Aggregating quotes and surfacing savings is the first value unlock. In-app settlement is the second. Shipping both at MVP would have doubled the regulatory and compliance surface (PCI-DSS considerations, fraud handling, dispute flows) without proving the core value first. Payment integration landed after quote aggregation had adoption to justify the complexity.

Results (verbatim from the live product)

  • 70 percent reduction in quoting time for active buyers compared to their pre-Cota AI workflow.
  • Average 15 percent savings per purchase across the buyer base.
  • 500+ registered suppliers in the first six months on-platform.
  • Live on the App Store and Google Play with both buyer and supplier surfaces shipped.

Those numbers stand on their own. The procurement buyer reading this case study can map them directly onto a US mid-market category owner's weekly workflow.

What this pattern means for US B2B procurement builders

Mid-market US buyers spending $1M to $50M a year on indirect categories are the underserved middle. Coupa and Ariba are priced and scoped for larger spend. Spreadsheets are priced and scoped for zero spend. A lightweight AI-assisted B2B procurement app at $20 to $100 per seat per month fits the gap, and the Cota AI results — 70 percent time reduction, 15 percent savings — are the numbers that make the purchase decision easy.

The build envelope for a product in this shape is 60 to 120 days for a core MVP, with the AI layer added iteratively as real quote data accrues. That is comparable to other vertical SaaS patterns in the FWC case-study library — the Palm Lav laundry management app case study shows the same timeline shape for a single-tenant operational SaaS, and the Pato Delivery last-mile marketplace case study contrasts with a three-surface marketplace MVP when the product requires multiple apps instead of one. For a consumer-fintech parallel on network economics rather than procurement, the Desconto Premiado cashback and loyalty case study is a useful comparison on dual-sided platforms.

Nearshore execution note

Cota AI was built by a small senior team working in timezone overlap with US buyers. That matters for a procurement product — buyer feedback cycles are fast, supplier pilots require same-day iteration, and the AI layer needs calibration against US category data, not Brazilian.

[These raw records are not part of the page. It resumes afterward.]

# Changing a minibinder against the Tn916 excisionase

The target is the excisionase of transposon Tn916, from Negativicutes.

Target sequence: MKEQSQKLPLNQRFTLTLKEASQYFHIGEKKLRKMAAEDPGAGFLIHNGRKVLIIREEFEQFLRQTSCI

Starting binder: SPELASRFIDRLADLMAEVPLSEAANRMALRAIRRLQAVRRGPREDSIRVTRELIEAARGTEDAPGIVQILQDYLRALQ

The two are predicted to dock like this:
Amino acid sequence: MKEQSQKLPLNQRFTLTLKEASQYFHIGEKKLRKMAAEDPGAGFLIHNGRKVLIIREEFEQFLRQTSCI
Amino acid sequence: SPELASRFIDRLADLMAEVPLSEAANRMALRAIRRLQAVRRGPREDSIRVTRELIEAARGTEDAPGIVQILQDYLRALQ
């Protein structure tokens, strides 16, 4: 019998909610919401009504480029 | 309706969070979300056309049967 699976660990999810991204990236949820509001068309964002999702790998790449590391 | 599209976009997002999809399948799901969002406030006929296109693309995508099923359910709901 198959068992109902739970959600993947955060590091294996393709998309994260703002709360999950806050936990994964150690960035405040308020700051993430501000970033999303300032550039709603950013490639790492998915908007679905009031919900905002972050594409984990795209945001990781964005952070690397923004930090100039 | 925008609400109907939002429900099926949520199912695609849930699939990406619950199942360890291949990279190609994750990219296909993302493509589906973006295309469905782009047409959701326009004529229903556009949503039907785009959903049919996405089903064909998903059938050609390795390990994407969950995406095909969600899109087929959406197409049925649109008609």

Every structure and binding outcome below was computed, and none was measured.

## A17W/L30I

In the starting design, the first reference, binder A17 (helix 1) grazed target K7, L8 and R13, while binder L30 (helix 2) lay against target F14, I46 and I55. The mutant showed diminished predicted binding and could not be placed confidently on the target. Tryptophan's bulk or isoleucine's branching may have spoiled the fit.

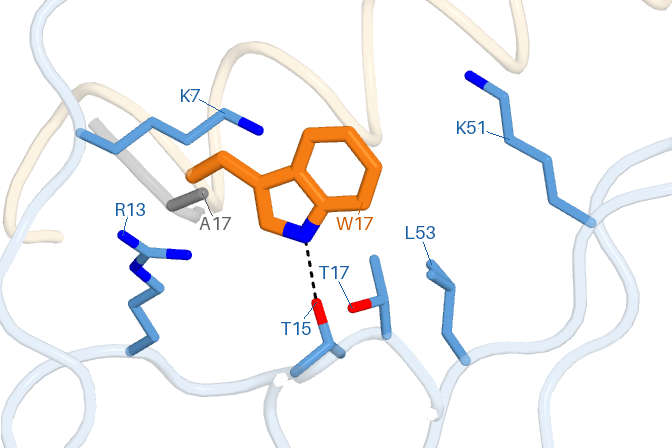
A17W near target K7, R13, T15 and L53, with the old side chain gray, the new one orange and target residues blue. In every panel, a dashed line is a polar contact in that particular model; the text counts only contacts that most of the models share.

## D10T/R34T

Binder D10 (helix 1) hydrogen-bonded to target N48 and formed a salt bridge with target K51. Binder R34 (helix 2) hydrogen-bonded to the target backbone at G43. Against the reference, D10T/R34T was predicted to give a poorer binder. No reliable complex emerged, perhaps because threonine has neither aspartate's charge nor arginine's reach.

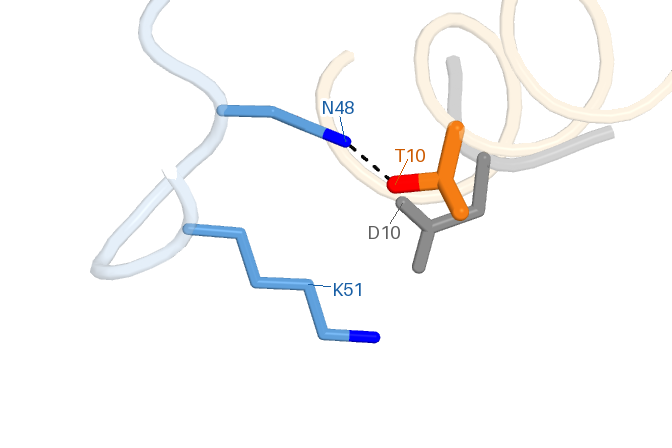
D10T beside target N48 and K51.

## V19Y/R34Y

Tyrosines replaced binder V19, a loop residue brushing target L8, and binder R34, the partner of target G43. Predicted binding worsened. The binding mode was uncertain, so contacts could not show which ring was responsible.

A nearshore AI development partner for US businesses shortens the loop between US stakeholder and engineering on exactly this kind of build. For a broader look at how the nearshore model maps onto US buyer expectations, see the Brazilian nearshore app development company overview.

Ready to build your own B2B procurement app?

If you are evaluating a build in this shape — mid-market procurement automation, AI-assisted quoting, a marketplace dynamic — the best next step is a scoped conversation. Request a quote with your category mix and spend profile, or contact the team for a technical discovery call on the AI-layer sequencing.

Closing: why a B2B procurement app beats the spreadsheet, again

Cota AI is a working example of what a mid-market B2B procurement app does when it is scoped correctly: collapse the quote workflow, make the savings visible, and let the AI layer earn trust before it earns authority. The architecture is boring where boring is cheap (PostgreSQL, NestJS, SQS, Lambda) and opinionated where opinion creates value (explainable scoring, queue-based fan-out, push-first UX). The result for a US procurement team spending $10M a year on indirect categories is a reclaimed work-week per month and a 15 percent improvement in unit economics — numbers that write their own business case.